* [What is required] From the data below, return all lines holding the string "beside".

Records from a data source:
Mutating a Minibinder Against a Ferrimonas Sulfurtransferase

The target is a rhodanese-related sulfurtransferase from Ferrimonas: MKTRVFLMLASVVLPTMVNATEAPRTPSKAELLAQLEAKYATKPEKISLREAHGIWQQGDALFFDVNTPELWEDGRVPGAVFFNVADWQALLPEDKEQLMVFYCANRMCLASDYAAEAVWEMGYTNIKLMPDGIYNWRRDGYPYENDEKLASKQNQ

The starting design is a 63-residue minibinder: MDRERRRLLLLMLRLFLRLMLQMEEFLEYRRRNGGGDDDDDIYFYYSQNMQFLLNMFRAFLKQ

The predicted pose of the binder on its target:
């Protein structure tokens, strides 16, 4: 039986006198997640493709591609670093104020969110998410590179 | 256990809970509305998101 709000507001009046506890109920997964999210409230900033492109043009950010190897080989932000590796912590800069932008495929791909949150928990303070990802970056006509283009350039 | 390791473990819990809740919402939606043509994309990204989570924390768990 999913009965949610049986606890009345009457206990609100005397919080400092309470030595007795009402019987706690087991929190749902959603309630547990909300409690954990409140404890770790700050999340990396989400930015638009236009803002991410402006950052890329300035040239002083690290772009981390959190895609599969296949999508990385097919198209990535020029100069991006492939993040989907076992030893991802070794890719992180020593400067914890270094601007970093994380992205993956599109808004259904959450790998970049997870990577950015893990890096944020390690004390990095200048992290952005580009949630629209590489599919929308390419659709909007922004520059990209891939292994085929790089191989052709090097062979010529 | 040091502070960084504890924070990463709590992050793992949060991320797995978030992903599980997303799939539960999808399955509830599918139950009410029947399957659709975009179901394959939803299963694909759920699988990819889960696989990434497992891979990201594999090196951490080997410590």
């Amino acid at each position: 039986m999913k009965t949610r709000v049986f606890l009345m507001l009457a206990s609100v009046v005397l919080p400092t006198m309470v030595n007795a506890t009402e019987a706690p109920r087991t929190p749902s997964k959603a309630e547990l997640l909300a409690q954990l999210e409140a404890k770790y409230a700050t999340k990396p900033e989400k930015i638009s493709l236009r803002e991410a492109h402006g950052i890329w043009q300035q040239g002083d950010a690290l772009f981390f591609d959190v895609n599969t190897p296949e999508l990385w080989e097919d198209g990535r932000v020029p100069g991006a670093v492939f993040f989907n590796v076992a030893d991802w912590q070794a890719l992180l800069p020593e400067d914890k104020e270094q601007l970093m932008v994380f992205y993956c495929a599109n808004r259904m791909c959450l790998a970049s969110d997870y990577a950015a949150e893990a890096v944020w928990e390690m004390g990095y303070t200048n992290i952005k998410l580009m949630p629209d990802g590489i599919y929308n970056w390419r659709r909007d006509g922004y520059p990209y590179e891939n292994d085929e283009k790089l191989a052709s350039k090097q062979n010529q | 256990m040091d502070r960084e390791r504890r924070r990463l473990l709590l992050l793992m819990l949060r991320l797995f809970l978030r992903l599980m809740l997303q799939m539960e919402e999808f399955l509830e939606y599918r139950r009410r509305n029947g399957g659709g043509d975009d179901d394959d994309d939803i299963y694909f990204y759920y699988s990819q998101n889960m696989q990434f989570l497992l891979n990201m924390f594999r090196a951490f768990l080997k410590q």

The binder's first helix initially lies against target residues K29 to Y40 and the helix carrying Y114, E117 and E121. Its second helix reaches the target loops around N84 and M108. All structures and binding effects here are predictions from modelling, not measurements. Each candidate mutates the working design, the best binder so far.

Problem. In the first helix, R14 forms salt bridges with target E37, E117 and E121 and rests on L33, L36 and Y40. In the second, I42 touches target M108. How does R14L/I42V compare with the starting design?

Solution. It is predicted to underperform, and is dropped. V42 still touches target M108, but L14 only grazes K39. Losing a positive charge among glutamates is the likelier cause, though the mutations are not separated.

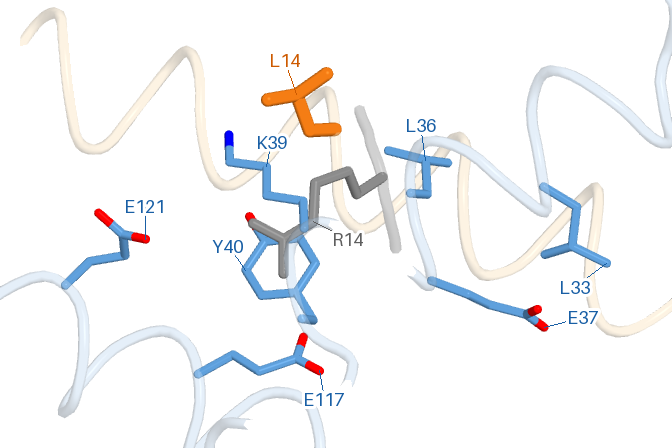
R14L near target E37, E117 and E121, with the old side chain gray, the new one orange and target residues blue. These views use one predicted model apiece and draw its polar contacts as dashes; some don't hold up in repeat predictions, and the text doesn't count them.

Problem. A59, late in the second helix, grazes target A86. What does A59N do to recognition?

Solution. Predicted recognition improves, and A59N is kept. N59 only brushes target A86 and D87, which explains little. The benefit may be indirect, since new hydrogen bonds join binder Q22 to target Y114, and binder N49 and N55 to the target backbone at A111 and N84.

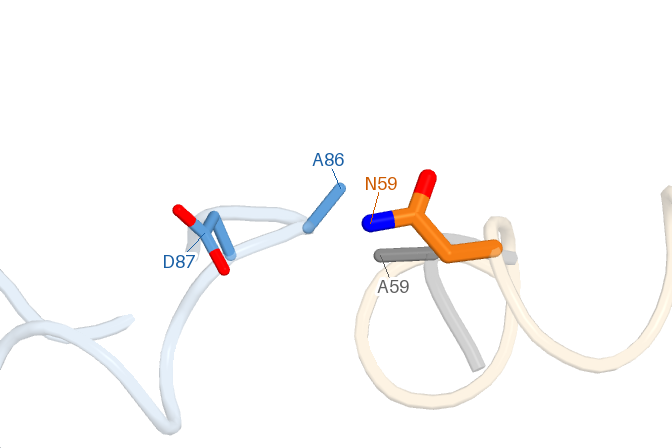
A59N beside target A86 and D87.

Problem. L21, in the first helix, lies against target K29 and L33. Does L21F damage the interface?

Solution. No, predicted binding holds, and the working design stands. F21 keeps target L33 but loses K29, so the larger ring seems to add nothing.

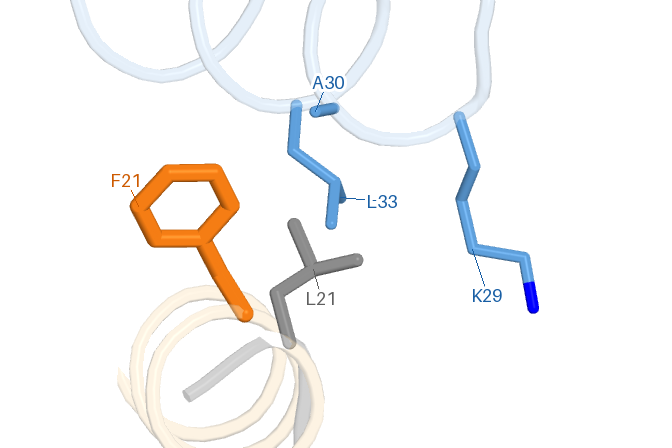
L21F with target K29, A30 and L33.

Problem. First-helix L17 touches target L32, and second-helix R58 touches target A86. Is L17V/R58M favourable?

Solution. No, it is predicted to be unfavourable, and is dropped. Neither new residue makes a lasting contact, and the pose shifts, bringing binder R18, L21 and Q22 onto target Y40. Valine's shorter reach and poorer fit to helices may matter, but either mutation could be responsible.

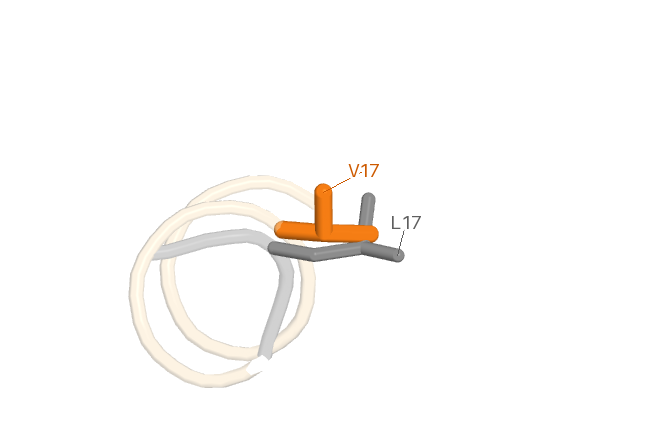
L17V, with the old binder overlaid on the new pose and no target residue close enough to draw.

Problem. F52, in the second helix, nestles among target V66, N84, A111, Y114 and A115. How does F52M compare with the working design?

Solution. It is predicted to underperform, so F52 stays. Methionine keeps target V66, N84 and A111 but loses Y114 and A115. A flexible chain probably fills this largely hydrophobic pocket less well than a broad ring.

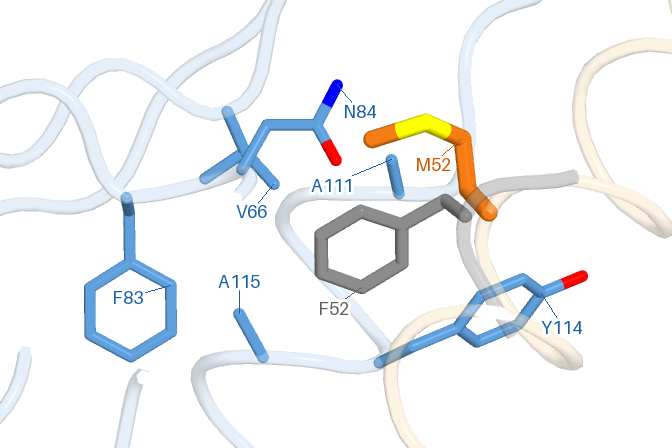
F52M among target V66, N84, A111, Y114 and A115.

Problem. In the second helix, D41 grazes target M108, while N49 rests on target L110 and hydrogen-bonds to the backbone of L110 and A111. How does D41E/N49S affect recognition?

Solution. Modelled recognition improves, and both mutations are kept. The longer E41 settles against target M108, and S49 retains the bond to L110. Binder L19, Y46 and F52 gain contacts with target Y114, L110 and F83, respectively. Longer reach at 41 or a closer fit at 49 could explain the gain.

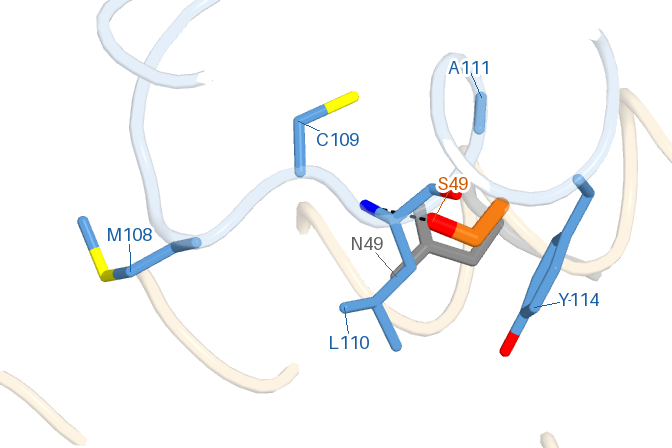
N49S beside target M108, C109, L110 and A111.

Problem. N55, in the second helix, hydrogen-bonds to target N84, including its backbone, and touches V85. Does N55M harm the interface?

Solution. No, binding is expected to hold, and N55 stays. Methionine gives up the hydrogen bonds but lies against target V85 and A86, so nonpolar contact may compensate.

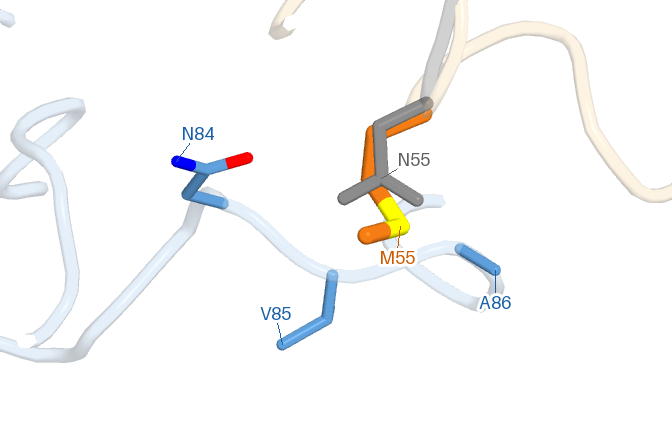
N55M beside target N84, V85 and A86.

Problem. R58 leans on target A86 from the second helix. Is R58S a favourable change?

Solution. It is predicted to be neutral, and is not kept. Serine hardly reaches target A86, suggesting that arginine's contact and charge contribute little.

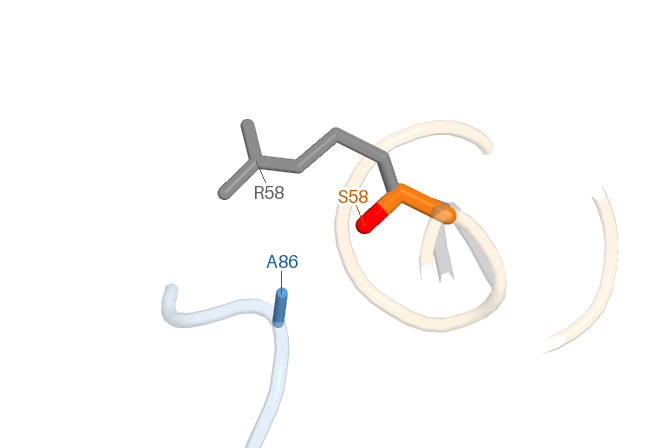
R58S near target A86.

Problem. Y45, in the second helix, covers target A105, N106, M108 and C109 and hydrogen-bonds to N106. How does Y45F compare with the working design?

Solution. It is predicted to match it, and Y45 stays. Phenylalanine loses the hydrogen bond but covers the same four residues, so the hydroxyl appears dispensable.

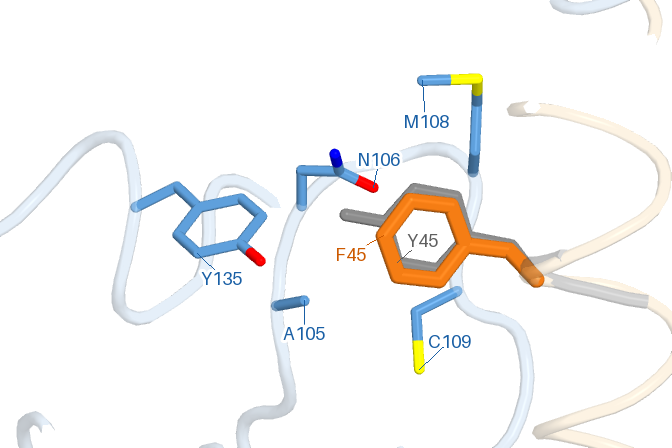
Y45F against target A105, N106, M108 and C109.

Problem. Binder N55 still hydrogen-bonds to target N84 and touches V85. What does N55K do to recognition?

* [Output of the task]
A59N beside target A86 and D87.
N49S beside target M108, C109, L110 and A111.
N55M beside target N84, V85 and A86.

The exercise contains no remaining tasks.